AIM OF THE TASK
When a line below contains the string "Trial", show that line.

DATA TO USE
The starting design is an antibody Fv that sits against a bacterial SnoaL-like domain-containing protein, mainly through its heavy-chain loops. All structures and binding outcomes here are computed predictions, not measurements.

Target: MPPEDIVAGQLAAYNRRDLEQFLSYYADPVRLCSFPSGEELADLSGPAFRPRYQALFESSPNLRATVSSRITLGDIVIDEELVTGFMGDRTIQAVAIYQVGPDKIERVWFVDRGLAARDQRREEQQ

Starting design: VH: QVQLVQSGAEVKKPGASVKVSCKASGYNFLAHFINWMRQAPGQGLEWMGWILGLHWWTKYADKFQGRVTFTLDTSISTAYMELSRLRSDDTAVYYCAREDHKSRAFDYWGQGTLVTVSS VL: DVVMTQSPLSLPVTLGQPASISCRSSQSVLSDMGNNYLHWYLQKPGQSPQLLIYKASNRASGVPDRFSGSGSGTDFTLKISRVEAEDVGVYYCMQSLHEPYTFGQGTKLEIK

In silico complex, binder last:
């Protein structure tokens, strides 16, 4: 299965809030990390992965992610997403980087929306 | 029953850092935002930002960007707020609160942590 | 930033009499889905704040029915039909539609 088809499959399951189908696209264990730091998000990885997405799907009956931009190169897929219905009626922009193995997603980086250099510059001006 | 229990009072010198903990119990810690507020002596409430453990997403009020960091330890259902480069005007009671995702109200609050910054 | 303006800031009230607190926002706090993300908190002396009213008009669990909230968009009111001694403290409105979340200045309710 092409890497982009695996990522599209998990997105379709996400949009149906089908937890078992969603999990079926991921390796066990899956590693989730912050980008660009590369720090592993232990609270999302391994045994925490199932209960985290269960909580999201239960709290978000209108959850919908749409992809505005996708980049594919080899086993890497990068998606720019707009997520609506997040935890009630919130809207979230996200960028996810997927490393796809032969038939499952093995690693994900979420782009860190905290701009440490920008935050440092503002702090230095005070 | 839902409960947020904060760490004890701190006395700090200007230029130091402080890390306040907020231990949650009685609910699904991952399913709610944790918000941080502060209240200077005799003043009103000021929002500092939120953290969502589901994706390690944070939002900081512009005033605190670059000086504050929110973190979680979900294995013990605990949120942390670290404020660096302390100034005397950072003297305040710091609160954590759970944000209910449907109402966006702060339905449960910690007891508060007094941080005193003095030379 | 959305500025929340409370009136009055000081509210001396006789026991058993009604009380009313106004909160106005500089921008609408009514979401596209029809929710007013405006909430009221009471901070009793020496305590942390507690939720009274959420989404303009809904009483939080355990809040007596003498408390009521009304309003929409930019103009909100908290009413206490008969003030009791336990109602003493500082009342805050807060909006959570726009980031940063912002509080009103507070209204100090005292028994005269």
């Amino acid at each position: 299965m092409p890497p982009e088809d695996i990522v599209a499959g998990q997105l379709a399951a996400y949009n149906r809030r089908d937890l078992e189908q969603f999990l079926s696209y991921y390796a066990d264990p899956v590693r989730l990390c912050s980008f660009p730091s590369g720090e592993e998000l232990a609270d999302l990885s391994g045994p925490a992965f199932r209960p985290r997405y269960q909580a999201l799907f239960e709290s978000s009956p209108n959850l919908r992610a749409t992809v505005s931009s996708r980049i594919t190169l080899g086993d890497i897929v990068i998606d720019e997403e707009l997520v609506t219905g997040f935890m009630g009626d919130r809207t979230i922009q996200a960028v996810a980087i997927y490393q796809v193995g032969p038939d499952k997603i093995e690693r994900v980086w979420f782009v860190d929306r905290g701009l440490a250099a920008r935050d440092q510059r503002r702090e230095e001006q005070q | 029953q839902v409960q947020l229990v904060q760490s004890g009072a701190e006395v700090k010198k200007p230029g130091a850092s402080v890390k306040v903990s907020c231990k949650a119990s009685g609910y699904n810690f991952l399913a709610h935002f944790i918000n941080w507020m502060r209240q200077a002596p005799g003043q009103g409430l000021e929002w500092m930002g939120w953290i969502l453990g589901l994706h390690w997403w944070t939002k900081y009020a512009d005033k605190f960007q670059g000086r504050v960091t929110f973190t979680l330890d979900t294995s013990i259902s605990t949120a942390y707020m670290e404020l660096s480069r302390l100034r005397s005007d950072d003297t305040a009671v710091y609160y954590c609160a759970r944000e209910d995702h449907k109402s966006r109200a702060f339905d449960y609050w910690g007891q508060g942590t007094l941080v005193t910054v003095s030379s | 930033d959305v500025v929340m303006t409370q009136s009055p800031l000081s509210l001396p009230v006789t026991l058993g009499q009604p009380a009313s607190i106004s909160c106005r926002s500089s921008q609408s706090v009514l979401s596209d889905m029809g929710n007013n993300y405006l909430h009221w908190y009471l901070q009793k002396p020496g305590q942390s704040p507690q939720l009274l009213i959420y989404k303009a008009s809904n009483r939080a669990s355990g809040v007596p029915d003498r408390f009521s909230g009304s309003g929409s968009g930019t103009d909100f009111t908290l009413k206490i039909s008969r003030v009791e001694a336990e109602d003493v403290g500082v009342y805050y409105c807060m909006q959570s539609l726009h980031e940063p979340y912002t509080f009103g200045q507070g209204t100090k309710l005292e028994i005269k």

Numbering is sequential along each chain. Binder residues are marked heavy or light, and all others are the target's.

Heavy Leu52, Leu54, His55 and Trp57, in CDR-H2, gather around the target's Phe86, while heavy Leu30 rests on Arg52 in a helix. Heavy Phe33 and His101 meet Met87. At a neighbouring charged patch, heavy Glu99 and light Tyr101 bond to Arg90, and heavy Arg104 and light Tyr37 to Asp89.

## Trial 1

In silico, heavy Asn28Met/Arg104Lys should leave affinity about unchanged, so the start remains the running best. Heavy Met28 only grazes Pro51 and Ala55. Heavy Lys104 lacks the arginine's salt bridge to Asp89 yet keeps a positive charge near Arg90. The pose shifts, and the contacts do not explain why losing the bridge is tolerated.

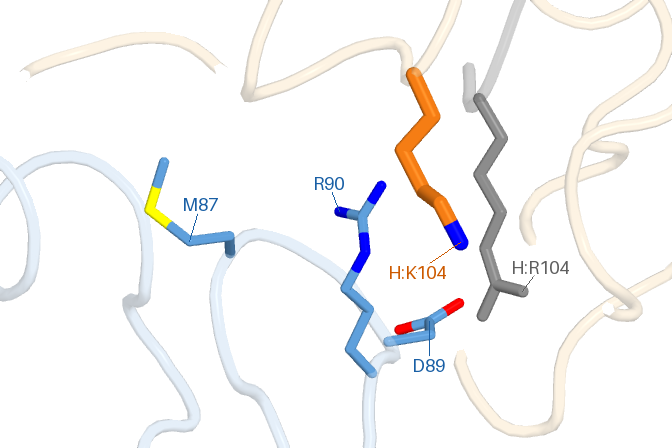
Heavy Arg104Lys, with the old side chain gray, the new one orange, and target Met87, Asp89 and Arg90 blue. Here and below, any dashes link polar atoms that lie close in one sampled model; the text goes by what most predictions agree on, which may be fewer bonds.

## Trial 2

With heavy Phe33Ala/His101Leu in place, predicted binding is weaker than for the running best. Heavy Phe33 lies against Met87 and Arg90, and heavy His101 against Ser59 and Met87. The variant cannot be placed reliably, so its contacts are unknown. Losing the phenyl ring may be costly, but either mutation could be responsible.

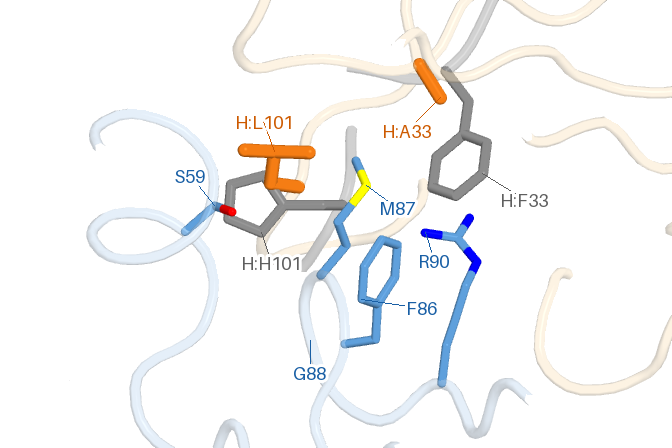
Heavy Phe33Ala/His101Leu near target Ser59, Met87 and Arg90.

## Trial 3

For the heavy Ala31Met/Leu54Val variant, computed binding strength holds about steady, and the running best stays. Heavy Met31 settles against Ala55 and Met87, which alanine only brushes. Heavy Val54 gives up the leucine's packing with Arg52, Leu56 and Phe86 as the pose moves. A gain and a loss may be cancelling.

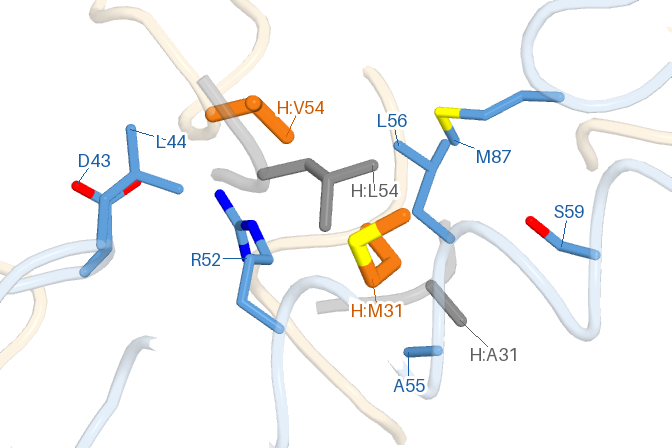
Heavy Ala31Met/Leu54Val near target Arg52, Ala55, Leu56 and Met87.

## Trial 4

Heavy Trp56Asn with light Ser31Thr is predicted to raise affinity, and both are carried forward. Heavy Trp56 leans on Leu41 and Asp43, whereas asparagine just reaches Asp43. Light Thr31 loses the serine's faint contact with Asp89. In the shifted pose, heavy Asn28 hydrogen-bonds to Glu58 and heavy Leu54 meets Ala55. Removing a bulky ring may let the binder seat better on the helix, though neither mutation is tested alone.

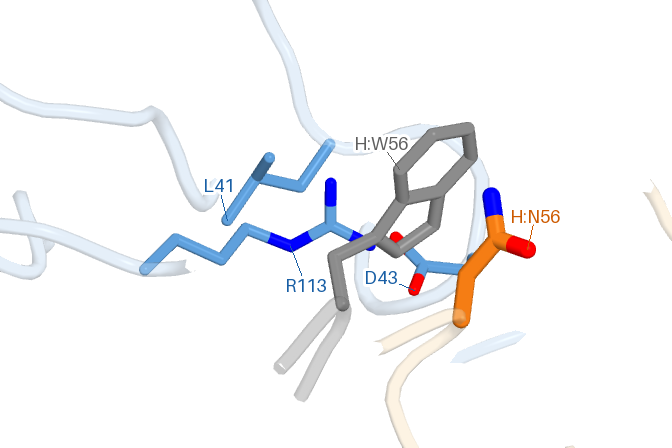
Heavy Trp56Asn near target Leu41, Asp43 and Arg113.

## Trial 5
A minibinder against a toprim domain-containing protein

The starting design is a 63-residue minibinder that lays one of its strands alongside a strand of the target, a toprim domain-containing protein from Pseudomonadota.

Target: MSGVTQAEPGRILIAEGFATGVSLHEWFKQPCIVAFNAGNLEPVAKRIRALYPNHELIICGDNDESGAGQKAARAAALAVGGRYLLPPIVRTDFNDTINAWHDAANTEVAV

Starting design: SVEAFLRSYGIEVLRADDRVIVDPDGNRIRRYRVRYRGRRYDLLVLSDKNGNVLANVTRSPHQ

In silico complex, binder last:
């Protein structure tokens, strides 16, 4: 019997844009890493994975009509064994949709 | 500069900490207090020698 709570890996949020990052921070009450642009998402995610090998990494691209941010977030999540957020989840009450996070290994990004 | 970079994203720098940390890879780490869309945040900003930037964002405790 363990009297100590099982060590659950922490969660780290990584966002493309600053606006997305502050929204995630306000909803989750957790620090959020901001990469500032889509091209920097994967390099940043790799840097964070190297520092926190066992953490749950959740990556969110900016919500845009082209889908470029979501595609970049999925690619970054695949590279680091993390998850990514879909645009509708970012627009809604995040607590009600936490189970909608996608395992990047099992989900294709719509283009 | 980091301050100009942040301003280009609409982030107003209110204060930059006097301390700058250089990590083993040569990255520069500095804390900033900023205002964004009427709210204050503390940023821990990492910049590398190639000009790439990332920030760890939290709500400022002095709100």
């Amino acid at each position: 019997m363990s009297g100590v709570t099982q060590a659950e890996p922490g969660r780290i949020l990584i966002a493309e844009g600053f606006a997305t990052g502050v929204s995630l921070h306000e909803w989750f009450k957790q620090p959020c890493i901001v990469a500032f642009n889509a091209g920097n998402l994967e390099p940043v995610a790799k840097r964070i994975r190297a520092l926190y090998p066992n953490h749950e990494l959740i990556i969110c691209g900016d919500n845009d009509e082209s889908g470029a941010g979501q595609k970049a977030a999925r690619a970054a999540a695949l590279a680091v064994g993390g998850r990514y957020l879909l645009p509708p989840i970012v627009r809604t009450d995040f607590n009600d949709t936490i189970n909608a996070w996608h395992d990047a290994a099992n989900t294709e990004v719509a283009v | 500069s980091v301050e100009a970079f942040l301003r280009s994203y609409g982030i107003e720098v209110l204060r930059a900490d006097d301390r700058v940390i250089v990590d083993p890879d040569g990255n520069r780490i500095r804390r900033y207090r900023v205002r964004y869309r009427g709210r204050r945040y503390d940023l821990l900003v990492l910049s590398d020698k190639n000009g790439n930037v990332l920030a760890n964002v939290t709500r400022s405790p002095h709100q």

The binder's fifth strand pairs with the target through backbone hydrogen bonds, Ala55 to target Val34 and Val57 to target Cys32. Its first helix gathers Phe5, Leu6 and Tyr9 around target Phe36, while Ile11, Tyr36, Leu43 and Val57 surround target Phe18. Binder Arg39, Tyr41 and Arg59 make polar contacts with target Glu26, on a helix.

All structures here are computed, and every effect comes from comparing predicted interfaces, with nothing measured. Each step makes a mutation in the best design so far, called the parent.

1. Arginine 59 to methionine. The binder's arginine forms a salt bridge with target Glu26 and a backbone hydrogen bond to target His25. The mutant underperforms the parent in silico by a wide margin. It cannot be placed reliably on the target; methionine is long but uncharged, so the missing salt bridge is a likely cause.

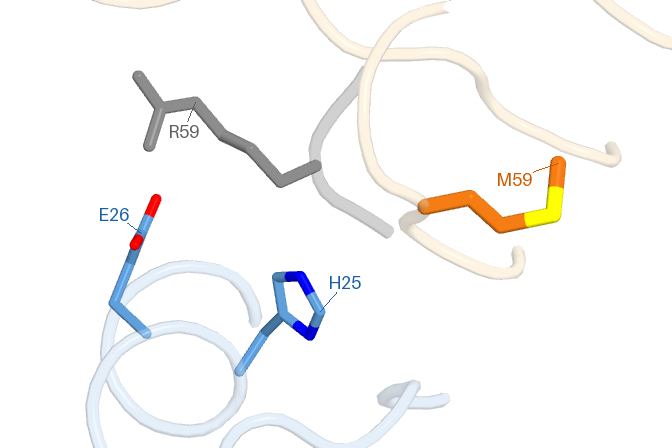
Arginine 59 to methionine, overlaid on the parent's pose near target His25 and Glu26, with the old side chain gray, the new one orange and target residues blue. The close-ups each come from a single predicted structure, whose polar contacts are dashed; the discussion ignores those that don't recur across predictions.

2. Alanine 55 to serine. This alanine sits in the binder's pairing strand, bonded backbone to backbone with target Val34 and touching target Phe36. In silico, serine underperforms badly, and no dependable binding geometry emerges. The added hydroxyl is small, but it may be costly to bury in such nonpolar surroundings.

ANSWER AREA
## Trial 1
## Trial 2
## Trial 3
## Trial 4
## Trial 5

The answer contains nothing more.